Tromperie sur la marchandise (l'Hôtel de Ville de Paris et ses impostures)

    "Absolument excentrique", "Art brut", nous matraquent les affiches de la nouvelle exposition de l'Hôtel de Ville de Paris en ce moment rue de Rivoli.

 

Absolument-excentrique...jpg

Photo Bruno Montpied, 2013


    Ah bon? Eh bien, cela fait à mon avis, réunis sur une seule affiche, deux mensonges avec un parfum d'imposture qui ne sont pas sûrs de rendre service à ceux qu'on expose et veut défendre, à savoir toutes sortes de personnes, plus de 160 "artistes", nous assure-t-on, "en situation de handicap mental et/ou psychique issues de de vingt-cinq ateliers de création médico-sociaux et associatifs parisiens".
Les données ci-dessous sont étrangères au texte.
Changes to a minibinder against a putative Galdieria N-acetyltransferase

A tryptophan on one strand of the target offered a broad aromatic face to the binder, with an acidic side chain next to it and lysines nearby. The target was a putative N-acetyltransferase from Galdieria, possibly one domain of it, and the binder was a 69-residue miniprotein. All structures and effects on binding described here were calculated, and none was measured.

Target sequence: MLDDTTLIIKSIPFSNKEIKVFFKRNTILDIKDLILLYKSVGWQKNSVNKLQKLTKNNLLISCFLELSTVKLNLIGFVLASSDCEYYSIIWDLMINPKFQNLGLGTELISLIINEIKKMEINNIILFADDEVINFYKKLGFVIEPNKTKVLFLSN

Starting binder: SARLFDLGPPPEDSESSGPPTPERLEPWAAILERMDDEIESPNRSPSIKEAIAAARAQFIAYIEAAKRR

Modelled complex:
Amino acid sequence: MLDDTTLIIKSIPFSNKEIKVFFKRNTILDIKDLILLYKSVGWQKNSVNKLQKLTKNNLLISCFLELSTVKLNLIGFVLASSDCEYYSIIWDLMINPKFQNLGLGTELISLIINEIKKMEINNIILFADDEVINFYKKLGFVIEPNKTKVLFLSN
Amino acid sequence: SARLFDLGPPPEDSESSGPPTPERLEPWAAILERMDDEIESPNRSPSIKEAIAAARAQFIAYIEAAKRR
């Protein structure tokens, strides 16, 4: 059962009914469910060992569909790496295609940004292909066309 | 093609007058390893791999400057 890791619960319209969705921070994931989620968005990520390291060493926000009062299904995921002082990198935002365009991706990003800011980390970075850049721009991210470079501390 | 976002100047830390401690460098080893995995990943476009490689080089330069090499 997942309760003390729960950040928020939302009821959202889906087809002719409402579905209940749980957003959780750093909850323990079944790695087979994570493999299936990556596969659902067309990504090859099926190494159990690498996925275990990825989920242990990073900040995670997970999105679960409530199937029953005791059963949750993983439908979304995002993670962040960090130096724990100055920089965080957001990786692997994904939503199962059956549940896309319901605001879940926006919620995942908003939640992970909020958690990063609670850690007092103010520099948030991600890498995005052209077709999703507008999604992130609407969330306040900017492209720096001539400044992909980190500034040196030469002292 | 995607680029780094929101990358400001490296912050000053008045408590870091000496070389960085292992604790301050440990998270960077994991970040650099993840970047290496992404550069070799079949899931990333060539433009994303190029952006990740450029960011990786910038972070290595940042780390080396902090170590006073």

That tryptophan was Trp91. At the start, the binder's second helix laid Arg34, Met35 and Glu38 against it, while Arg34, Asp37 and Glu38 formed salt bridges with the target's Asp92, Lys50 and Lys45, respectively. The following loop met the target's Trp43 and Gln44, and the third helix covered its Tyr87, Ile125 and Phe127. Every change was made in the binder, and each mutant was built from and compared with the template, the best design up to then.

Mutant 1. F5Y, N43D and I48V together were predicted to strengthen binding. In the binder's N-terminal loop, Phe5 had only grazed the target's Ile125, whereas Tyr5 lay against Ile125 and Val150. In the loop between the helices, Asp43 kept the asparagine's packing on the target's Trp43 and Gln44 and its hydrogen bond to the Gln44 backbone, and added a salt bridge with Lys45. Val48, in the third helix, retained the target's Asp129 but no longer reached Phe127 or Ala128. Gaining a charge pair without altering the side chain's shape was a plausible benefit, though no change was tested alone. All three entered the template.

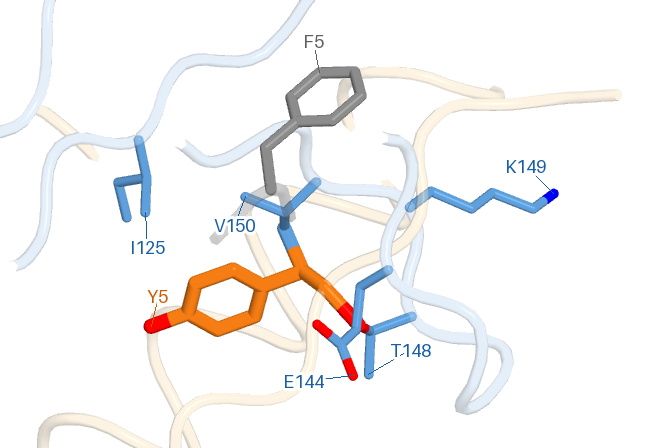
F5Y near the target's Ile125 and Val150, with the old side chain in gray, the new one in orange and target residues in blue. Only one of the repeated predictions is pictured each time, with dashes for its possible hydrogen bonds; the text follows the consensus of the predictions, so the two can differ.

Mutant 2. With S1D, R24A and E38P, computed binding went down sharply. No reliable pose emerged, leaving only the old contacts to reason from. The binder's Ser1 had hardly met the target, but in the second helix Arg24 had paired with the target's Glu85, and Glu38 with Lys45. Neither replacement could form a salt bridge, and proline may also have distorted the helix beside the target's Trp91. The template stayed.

       Cette exposition, dont on a par ailleurs soigné la scénographie, présente des travaux d'ateliers collectifs où règne en fait assez peu d'excentricité. A se promener dans l'expo, on se dit que l'on y rencontre plutôt un bon échantillon de références à l'art plastique moderne ou contemporain, de l'expressionnisme Kokoschka édulcoré à la peinture proche du graffiti à la Basquiat, du lettrisme à l'art enfantin (l'art des handicapés mentaux s'en rapprochant souvent), etc., le tout ne présentant aucune originalité véritable (à part une ou deux exceptions notables, voir dernier paragraphe de cette note). L'art brut, revendiqué en titre, voire l'art naïf, on sent bien que l'on (les animateurs des ateliers?) cherche parfois à en rapprocher les créations de ces ateliers. En effet, certaines manières, certaines caractéristiques de composition que l'on rencontre souvent dans les œuvres des collections d'art brut, comme le morcellement des formes colorées cernées en noir par exemple, se retrouvent ici et là, comme réemployées incidemment et malignement, ce qui en fait des marqueurs de style et des tics par voie de conséquence, alors que chez les bruts, il n'y avait pas de volonté d'employer sciemment ces tours de main.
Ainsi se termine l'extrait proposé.